Records drawn from a dataset:
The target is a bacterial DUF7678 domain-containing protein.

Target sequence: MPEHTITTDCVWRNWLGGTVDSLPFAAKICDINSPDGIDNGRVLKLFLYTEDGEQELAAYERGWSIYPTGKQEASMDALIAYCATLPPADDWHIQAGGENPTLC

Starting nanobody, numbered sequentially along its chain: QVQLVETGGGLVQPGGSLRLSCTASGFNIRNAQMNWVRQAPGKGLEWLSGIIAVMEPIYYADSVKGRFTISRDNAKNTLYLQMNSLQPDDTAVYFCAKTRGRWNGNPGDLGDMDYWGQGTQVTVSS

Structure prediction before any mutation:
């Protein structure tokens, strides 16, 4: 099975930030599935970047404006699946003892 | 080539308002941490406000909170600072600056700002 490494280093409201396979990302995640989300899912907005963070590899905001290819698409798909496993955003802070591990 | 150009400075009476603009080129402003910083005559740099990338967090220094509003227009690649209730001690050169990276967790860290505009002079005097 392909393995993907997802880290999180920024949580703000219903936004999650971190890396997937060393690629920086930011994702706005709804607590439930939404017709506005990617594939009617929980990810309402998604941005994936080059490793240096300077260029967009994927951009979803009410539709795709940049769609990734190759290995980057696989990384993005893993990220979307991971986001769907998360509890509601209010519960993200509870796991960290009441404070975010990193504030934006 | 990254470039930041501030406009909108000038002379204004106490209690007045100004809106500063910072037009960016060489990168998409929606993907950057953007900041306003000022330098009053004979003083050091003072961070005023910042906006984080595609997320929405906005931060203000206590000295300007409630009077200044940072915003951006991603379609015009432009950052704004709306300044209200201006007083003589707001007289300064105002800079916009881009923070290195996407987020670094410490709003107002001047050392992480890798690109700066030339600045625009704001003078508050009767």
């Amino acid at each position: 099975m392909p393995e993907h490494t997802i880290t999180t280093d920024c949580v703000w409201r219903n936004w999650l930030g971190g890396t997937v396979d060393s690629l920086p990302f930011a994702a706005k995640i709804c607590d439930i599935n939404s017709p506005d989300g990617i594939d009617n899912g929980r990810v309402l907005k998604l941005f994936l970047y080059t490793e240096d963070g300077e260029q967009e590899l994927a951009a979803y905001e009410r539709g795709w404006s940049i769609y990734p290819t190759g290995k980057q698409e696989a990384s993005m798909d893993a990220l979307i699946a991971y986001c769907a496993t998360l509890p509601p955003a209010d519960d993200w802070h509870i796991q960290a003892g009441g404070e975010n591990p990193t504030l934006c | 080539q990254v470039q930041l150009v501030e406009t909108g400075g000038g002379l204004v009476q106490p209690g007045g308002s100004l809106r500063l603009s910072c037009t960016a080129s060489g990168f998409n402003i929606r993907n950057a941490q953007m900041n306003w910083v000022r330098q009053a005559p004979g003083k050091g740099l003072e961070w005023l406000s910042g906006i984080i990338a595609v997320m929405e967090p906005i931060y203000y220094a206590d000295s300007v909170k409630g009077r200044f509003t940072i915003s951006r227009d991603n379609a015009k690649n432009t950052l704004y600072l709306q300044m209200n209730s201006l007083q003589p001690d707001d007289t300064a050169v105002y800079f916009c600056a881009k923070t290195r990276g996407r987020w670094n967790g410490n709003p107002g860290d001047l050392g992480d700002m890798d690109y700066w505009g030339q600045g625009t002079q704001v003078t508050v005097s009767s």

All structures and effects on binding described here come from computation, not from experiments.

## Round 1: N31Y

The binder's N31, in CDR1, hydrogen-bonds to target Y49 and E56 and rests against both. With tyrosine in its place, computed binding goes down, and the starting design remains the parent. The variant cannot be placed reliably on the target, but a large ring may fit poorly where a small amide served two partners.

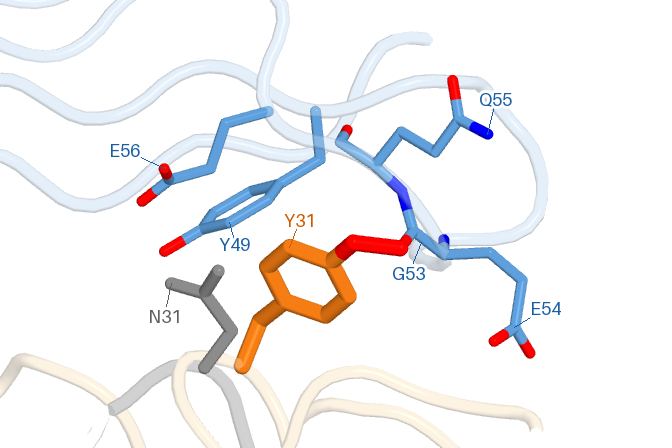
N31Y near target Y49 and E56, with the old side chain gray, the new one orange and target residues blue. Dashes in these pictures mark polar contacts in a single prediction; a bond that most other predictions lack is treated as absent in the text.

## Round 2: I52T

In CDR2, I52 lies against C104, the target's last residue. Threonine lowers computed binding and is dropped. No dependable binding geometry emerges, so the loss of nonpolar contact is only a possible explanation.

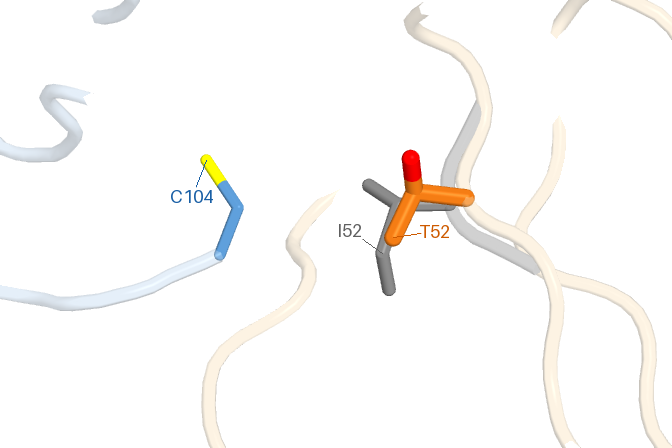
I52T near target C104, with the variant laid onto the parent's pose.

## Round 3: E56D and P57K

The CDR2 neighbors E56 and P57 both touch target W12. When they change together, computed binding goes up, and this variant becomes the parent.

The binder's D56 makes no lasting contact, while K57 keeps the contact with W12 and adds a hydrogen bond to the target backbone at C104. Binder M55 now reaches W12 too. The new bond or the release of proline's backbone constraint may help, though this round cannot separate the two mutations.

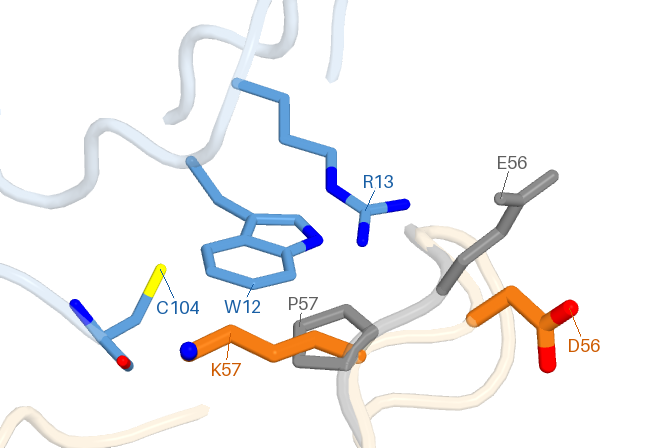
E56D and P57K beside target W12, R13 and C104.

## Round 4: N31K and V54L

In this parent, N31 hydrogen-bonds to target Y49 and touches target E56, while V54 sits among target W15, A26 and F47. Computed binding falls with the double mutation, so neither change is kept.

**YOUR OBJECTIVE:**
Print all the records again exactly; do not include any picture.

**YOUR SOLUTION:**
The target is a bacterial DUF7678 domain-containing protein.

Target sequence: MPEHTITTDCVWRNWLGGTVDSLPFAAKICDINSPDGIDNGRVLKLFLYTEDGEQELAAYERGWSIYPTGKQEASMDALIAYCATLPPADDWHIQAGGENPTLC

Starting nanobody, numbered sequentially along its chain: QVQLVETGGGLVQPGGSLRLSCTASGFNIRNAQMNWVRQAPGKGLEWLSGIIAVMEPIYYADSVKGRFTISRDNAKNTLYLQMNSLQPDDTAVYFCAKTRGRWNGNPGDLGDMDYWGQGTQVTVSS

Structure prediction before any mutation:
């Protein structure tokens, strides 16, 4: 099975930030599935970047404006699946003892 | 080539308002941490406000909170600072600056700002 490494280093409201396979990302995640989300899912907005963070590899905001290819698409798909496993955003802070591990 | 150009400075009476603009080129402003910083005559740099990338967090220094509003227009690649209730001690050169990276967790860290505009002079005097 392909393995993907997802880290999180920024949580703000219903936004999650971190890396997937060393690629920086930011994702706005709804607590439930939404017709506005990617594939009617929980990810309402998604941005994936080059490793240096300077260029967009994927951009979803009410539709795709940049769609990734190759290995980057696989990384993005893993990220979307991971986001769907998360509890509601209010519960993200509870796991960290009441404070975010990193504030934006 | 990254470039930041501030406009909108000038002379204004106490209690007045100004809106500063910072037009960016060489990168998409929606993907950057953007900041306003000022330098009053004979003083050091003072961070005023910042906006984080595609997320929405906005931060203000206590000295300007409630009077200044940072915003951006991603379609015009432009950052704004709306300044209200201006007083003589707001007289300064105002800079916009881009923070290195996407987020670094410490709003107002001047050392992480890798690109700066030339600045625009704001003078508050009767």
């Amino acid at each position: 099975m392909p393995e993907h490494t997802i880290t999180t280093d920024c949580v703000w409201r219903n936004w999650l930030g971190g890396t997937v396979d060393s690629l920086p990302f930011a994702a706005k995640i709804c607590d439930i599935n939404s017709p506005d989300g990617i594939d009617n899912g929980r990810v309402l907005k998604l941005f994936l970047y080059t490793e240096d963070g300077e260029q967009e590899l994927a951009a979803y905001e009410r539709g795709w404006s940049i769609y990734p290819t190759g290995k980057q698409e696989a990384s993005m798909d893993a990220l979307i699946a991971y986001c769907a496993t998360l509890p509601p955003a209010d519960d993200w802070h509870i796991q960290a003892g009441g404070e975010n591990p990193t504030l934006c | 080539q990254v470039q930041l150009v501030e406009t909108g400075g000038g002379l204004v009476q106490p209690g007045g308002s100004l809106r500063l603009s910072c037009t960016a080129s060489g990168f998409n402003i929606r993907n950057a941490q953007m900041n306003w910083v000022r330098q009053a005559p004979g003083k050091g740099l003072e961070w005023l406000s910042g906006i984080i990338a595609v997320m929405e967090p906005i931060y203000y220094a206590d000295s300007v909170k409630g009077r200044f509003t940072i915003s951006r227009d991603n379609a015009k690649n432009t950052l704004y600072l709306q300044m209200n209730s201006l007083q003589p001690d707001d007289t300064a050169v105002y800079f916009c600056a881009k923070t290195r990276g996407r987020w670094n967790g410490n709003p107002g860290d001047l050392g992480d700002m890798d690109y700066w505009g030339q600045g625009t002079q704001v003078t508050v005097s009767s």

All structures and effects on binding described here come from computation, not from experiments.

## Round 1: N31Y

The binder's N31, in CDR1, hydrogen-bonds to target Y49 and E56 and rests against both. With tyrosine in its place, computed binding goes down, and the starting design remains the parent. The variant cannot be placed reliably on the target, but a large ring may fit poorly where a small amide served two partners.

N31Y near target Y49 and E56, with the old side chain gray, the new one orange and target residues blue. Dashes in these pictures mark polar contacts in a single prediction; a bond that most other predictions lack is treated as absent in the text.

## Round 2: I52T

In CDR2, I52 lies against C104, the target's last residue. Threonine lowers computed binding and is dropped. No dependable binding geometry emerges, so the loss of nonpolar contact is only a possible explanation.

I52T near target C104, with the variant laid onto the parent's pose.

## Round 3: E56D and P57K

The CDR2 neighbors E56 and P57 both touch target W12. When they change together, computed binding goes up, and this variant becomes the parent.

The binder's D56 makes no lasting contact, while K57 keeps the contact with W12 and adds a hydrogen bond to the target backbone at C104. Binder M55 now reaches W12 too. The new bond or the release of proline's backbone constraint may help, though this round cannot separate the two mutations.

E56D and P57K beside target W12, R13 and C104.

## Round 4: N31K and V54L

In this parent, N31 hydrogen-bonds to target Y49 and touches target E56, while V54 sits among target W15, A26 and F47. Computed binding falls with the double mutation, so neither change is kept.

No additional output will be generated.